Hunted almost to extinction in France in the 1930s, the grey wolf then earned endangered species protection, making a remarkable comeback with some 200 wolves colonizing in the southern regions and now inflicting costly losses on the sheep industry.
The wolves, believed to come from Italy during the 1990s and as their population grows, they expand their range farther north in France.
“We have had lots of dead and injured sheep,” Lionel Serres told the BBC. “The flock is in a pretty sorry state. Some are lame, they are stressed, and some are so frightened they have miscarried lambs.”
During summer months, his 250 head of sheep graze and roam in high meadows of the French Alps. At night, Serres must pen them behind an electric fence. The wolves, however, circle the pens until the sheep are so frighted they jump the fence.
The losses have become so costly Serres has had to hire another shepherd who sleeps with the sheep at night. He blames wolf attacks for killing 17 ewes, with another 10 still missing.

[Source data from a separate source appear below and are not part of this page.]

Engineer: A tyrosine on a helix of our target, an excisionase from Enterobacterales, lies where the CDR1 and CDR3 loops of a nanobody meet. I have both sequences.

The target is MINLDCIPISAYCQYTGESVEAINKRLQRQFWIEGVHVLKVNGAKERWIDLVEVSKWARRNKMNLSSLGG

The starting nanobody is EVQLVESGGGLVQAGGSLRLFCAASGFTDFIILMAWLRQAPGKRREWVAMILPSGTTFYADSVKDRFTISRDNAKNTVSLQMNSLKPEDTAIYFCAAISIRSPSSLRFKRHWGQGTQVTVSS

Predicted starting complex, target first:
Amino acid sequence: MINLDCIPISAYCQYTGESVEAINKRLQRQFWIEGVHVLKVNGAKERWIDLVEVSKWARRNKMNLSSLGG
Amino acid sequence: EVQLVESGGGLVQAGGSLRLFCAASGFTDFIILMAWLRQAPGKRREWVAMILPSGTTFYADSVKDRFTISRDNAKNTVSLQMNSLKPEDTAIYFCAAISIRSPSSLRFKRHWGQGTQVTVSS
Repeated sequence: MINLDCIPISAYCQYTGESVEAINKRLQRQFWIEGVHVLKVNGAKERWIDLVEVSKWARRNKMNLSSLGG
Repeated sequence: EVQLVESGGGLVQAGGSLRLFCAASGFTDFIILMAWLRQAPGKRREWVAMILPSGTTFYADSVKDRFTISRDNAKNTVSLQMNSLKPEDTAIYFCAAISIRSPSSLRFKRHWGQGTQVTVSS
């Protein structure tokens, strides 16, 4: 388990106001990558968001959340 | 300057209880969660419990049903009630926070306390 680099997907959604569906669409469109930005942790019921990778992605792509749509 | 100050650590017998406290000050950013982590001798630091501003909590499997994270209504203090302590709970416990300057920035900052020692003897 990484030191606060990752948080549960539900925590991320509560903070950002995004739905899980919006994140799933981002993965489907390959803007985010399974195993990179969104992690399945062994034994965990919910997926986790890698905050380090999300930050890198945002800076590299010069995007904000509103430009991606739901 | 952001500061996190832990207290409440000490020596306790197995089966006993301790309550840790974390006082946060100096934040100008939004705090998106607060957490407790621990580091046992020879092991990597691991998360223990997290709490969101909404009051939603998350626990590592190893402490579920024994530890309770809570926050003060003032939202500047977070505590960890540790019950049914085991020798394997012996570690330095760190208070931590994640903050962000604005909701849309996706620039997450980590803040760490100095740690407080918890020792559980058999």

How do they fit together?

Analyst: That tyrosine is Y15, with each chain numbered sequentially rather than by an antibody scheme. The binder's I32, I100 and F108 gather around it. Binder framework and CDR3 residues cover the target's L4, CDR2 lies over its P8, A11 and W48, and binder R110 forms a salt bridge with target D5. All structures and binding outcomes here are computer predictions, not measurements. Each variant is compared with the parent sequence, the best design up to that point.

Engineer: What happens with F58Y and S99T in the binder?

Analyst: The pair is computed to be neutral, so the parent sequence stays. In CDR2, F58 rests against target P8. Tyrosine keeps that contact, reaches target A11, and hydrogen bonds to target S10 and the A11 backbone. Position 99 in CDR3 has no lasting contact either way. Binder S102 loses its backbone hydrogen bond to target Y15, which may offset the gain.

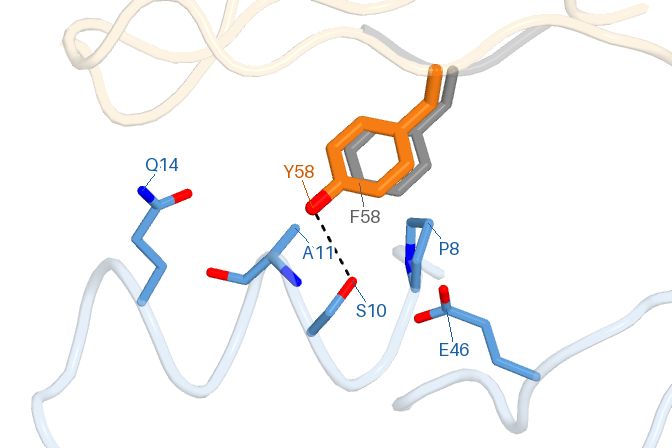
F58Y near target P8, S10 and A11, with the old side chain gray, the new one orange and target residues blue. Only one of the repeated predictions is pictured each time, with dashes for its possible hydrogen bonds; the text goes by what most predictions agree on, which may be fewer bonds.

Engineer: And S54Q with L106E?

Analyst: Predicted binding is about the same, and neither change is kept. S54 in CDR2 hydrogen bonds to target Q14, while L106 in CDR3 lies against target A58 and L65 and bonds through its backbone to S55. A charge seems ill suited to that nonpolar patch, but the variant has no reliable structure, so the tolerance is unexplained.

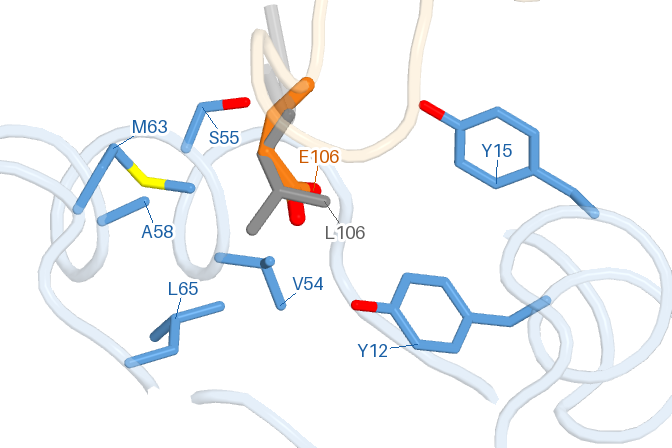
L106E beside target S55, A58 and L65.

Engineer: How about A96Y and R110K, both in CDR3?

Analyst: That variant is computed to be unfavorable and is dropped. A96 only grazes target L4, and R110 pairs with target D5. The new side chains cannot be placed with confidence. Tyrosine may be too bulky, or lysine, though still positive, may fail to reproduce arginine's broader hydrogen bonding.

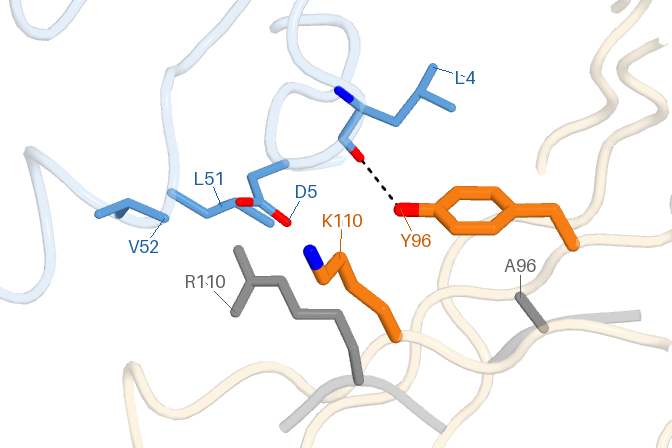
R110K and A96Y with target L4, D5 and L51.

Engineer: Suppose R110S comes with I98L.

Along the road to Hautes Alpes in southeastern France are large signs, painted with “NO to the wolf” by farmers angry over their losses. This year alone there have been nearly 600 attacks which have killed over 2,000 sheep, a 20 percent rise over the same period a year ago.
So intense has the pressure become on hunting the wolves, the local prefect has ordered the hunt for one individual wolf believed to be inflicting most of the killings and injuries.
An anti-hunting law on wolves went into effect in 2004, and since then only four wolves have been killed. The current rule dictates the wolf can only be killed by shepherds trained and licensed to protect their flocks or by a government marksman.
Remy Saunier is the primary wolf spotter for the area and now sends small patrols out at night in search of the animals “The wolf will always take the easiest prey,” he said, BBC reports. “If it's easy he comes back, and that's what he's done here, every other night. We have tried to scare it with lights and noise but it returns. It is only our presence in these mountains that are limiting the wolf attacks.”
Saunier notes that while many in France have welcomed the wolf’s comeback, calling it a “mystical animal,” it might be a different story were it their sheep being killed, adding “if these people woke in the morning to find their flock decimated, they might change their opinion.”
Critics of the wolf patrols, however, suggest some of the deaths are the result of wild dogs. In addition, the farmers receive $190 for each sheep killed by a wolf, and they claim this is an incentive for exaggerating the problem.
Others suggest the shepherds need to do more to protect their animals, even as some of the shepherds are supporters of wolves. Still, more focus should be placed on the wild dogs, said Jean-Francois Darmstaedter, secretary general of Ferus, a wolf protection agency in France.
“Remember there are eight million dogs in France and 200 wolves,” he said, according to BBC. “And I would bet there are more dog attacks in these mountains than wolf attacks. In this small region here we have a pack of 15 wolves, and something like 8,000 wild dogs. They aren't always in the mountains, but when they are, they cause a real mess.”
Because of the wolf’s nature to expand its habitat, some are calling for a wolf “parliament” where wolf supporters, farmers, and politicians can all provide input in studying the wolf problem.
The news comes at a time when a study on wolves in Sweden showed the animals are under the severe threat of poaching, so much so over the last decade that their numbers could have been four times greater. Because of the pressure, the remaining wolves suffer high inbreeding resulting from skeletal deformities and reproductive problems.